Set your affection on things above, not on things on the earth.
For you are dead, and your life is hid with Christ in God.
When Christ who is our life, shall appear, then shall you also appear with him in glory. (Col. 3.1-4).
In those first couple of centuries after Christ's death, many Christians kept the same night of the Passover, the eve of the 14th Nissan as the Christian Passover. They fasted in memory of Jesus' death and read the Passover story in Exodus 12 by applying it to the suffering and death of Jesus. They engaged in prayers, singing, and exhortations until dawn, when they broke their fast by partaking of the Lord's Supper and an agape meal.
The earliest account that has survived of this Christian Passover is in the Ethiopic version of the apocryphal Epistle of the Apostles, probably written in Asia Minor around A. D. 150. Chapter 15 contains the following address of the risen Christ to the apostles: "And you therefore celebrate the remembrance of my death, i. e. the Passover; then will one of you, who stands besides me, will be thrown into prison for my name's sake, and he will be very grieved and sorrowful, for while you celebrate the Passover he who is in custody did not celebrate it with you. And I will send my power in the form of my angel, and the door of the prison will be open, and he will come out and come to you to watch with you and rest. And when you complete my remembrance and my Agape at the crowing of the cock, he will again be taken and thrown in prison for a testimony, until he comes out to preach, as I have commanded you."

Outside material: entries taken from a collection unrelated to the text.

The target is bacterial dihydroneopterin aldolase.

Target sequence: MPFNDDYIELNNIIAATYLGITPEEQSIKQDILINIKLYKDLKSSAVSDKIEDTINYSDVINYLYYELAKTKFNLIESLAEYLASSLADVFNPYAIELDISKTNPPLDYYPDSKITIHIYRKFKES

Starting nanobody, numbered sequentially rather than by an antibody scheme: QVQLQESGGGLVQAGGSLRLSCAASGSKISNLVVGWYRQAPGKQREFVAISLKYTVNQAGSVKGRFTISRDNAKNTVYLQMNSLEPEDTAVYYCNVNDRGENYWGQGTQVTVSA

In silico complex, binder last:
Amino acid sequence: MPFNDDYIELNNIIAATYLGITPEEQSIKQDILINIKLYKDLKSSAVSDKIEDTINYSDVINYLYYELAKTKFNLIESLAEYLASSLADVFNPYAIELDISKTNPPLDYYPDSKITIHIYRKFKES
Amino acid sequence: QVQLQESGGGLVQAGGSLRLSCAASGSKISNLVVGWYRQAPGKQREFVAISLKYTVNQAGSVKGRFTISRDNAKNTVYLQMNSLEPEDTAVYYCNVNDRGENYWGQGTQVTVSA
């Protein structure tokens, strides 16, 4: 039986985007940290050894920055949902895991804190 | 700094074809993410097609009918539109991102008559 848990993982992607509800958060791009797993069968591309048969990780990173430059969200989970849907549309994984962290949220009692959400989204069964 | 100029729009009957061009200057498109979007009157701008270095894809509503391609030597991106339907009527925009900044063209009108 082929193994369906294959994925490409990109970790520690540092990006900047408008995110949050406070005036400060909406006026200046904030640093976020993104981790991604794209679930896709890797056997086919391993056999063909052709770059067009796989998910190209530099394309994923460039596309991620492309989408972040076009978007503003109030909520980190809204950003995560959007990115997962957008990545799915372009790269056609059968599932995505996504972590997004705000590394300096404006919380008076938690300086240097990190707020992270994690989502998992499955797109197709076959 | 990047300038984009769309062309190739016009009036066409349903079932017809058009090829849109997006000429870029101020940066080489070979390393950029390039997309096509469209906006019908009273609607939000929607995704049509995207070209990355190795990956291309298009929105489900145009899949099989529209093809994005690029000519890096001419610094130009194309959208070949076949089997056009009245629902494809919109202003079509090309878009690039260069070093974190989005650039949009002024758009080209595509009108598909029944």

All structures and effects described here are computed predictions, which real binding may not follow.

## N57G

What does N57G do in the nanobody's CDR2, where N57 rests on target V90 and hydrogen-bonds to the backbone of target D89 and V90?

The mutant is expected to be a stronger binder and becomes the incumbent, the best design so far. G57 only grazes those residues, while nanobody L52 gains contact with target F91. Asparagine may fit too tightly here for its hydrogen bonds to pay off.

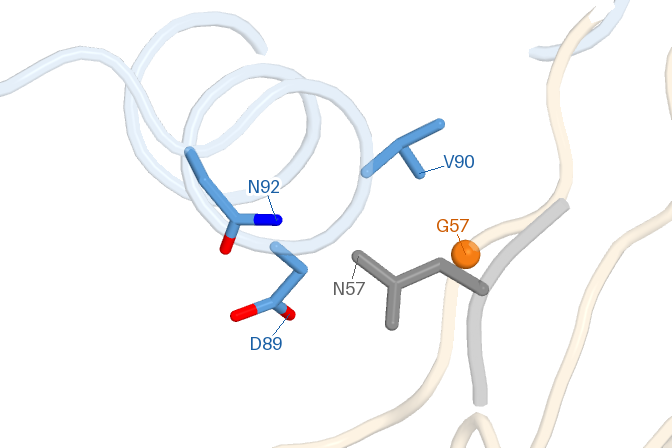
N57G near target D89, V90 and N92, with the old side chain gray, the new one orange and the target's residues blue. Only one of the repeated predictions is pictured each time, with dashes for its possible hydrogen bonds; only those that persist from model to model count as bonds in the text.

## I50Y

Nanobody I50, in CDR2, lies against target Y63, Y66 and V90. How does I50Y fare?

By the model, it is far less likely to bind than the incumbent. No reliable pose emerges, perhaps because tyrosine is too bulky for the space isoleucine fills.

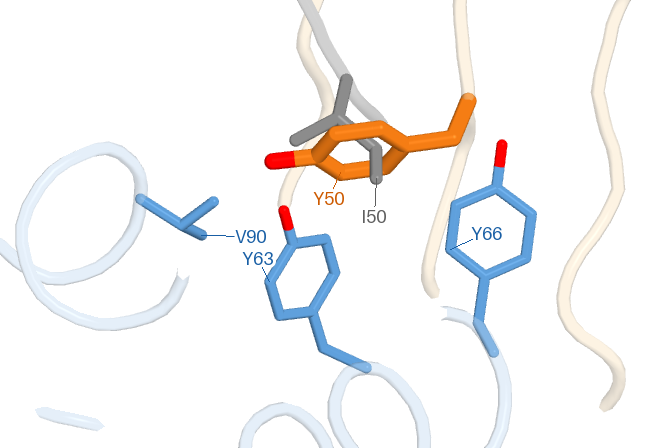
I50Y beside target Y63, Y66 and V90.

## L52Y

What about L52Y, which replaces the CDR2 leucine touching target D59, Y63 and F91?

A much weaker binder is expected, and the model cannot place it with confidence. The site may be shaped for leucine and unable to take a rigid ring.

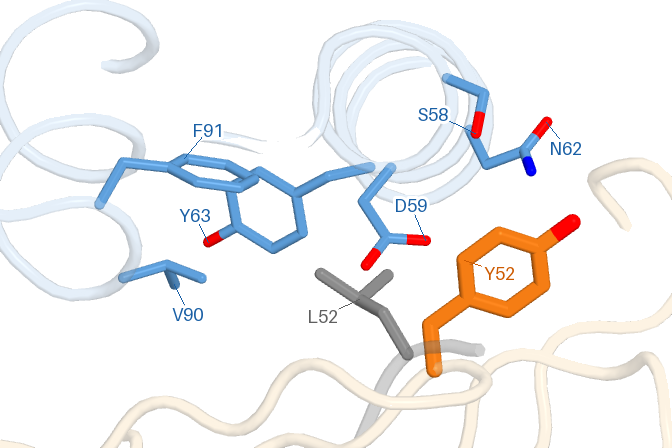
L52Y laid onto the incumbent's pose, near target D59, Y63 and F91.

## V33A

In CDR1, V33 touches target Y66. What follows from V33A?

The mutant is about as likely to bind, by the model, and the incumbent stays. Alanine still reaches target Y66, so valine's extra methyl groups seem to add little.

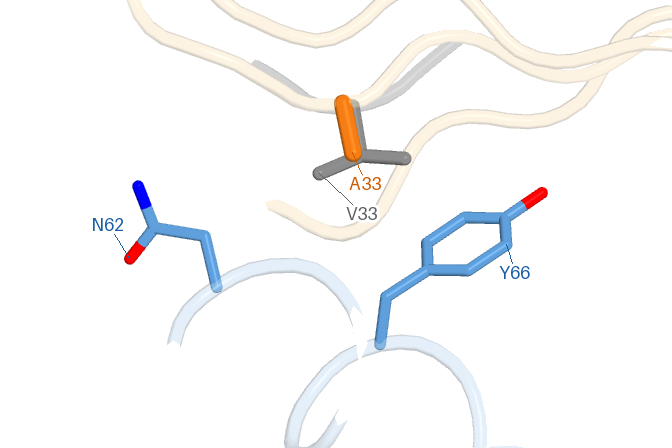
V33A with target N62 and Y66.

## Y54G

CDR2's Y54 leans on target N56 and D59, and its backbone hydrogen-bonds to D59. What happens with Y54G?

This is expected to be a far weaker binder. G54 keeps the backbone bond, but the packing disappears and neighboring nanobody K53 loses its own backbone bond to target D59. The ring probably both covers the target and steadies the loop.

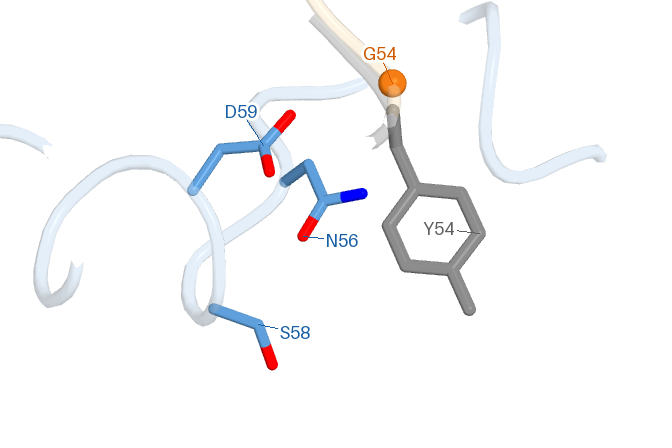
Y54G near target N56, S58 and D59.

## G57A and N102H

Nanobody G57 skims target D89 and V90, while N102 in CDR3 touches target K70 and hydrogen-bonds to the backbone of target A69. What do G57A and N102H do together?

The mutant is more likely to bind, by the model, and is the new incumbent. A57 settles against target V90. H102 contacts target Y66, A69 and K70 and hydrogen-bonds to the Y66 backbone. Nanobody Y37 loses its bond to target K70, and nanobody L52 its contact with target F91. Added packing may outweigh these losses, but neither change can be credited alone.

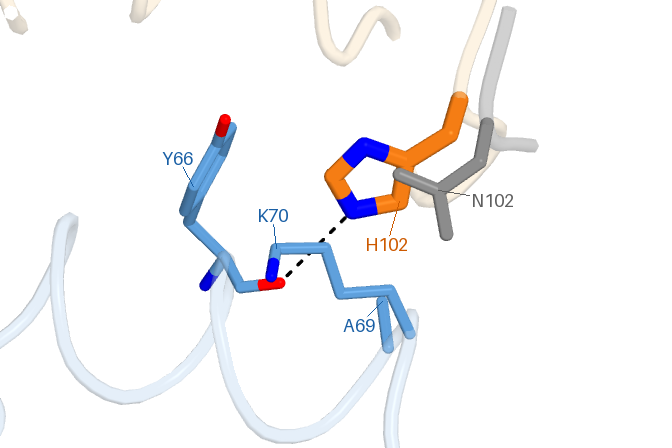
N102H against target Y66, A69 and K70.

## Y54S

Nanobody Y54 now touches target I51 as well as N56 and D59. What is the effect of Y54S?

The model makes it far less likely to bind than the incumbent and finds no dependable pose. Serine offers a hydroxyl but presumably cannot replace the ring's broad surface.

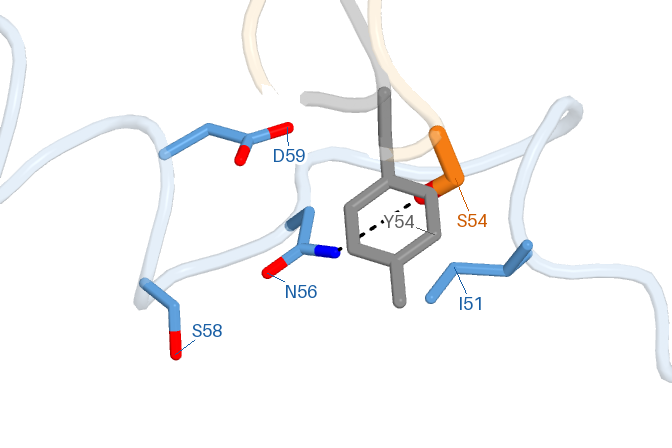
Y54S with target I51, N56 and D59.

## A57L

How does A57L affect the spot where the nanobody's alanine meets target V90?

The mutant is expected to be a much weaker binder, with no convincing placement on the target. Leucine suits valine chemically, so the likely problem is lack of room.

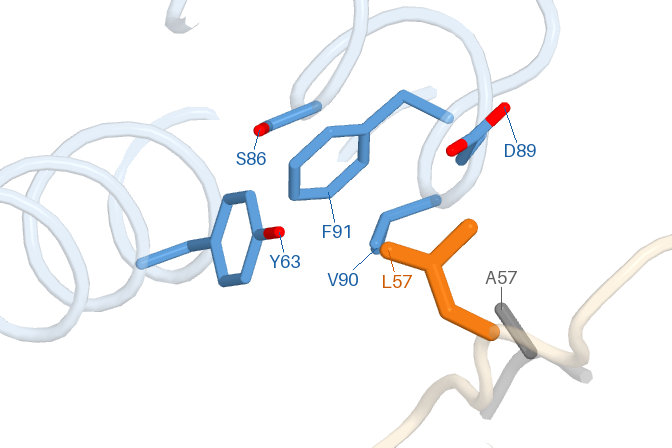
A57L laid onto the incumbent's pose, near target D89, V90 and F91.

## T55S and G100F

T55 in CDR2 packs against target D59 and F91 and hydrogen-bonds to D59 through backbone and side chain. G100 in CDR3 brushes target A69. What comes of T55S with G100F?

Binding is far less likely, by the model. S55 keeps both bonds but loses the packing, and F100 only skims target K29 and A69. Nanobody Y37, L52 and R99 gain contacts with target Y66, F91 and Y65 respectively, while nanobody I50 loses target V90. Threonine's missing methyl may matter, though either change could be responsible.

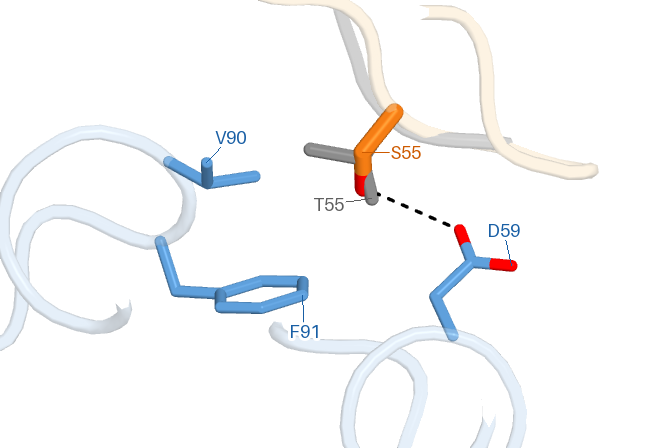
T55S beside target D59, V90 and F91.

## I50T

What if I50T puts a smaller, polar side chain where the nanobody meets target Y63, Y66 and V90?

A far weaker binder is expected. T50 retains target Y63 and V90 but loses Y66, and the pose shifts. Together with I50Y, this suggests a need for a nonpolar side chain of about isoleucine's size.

The deliverance of Peter alluded to in this passage makes for a real "Passover story." This "deliverance" of Peter took place in the Passover night, the night of watching. Here, Passover is kept as a night vigil in remembrance of the death of Jesus. The vigil extended to the early morning of the 15th day when the fast was broken with "my remembrance and my Agape," a clear reference to the Lord's Supper and the love feast.
The extension of the fasting to the early morning is mentioned in several other documents and seems to be a characteristic that distinguished the Christian observance from the Jewish. The reason for this extension of the fasting appears to be twofold. On the one hand, Christians chose to postpone their rejoicing until after the termination of the Passover feasting of the Jews, which ended at about midnight. On the other hand, the time prior to dawn had an eschatological meaning in relation to the expectation of the Return of Christ. While the Jews expected the coming of the Messiah on Passover night, the Christians awaited the Return of Christ before dawn. Jerome living in the 4th C. called it an apostolic tradition to extend the Passover vigil until past midnight because of "the expectation of the Advent of Christ (expectantes adventum Christi)."
What emerges from these early observances is that the Old Testament Passover became a model or prophetic image of the freeing from slavery, and of redemption and how God deals with His people. Through Adam, the human predicament is one of servitude in sin, a servitude that leaves men weak, divided and incapable of any initiative as seen in the Hebrew children's predicament in Egypt. Deliverance from this state can only come from God's intervention. So the unblemished lamb that is offered as a paschal sacrifice and consumed at the paschal meal, whose blood is shed to spare the firstborn of God's people from death, points to the pure spotless Lamb in Christ who offers himself as the pure sacrifice to God in his death for the atonement of God's people. God's redeeming intervention is to bind the redeemed into a close unity as the people of God, and to establish a covenant based on God's calling by His grace and love for His people. Hence Paul spoke of 'God has not cast away his people ... for the gifts and calling of God are without repentance' (Rom. 11:2, 29).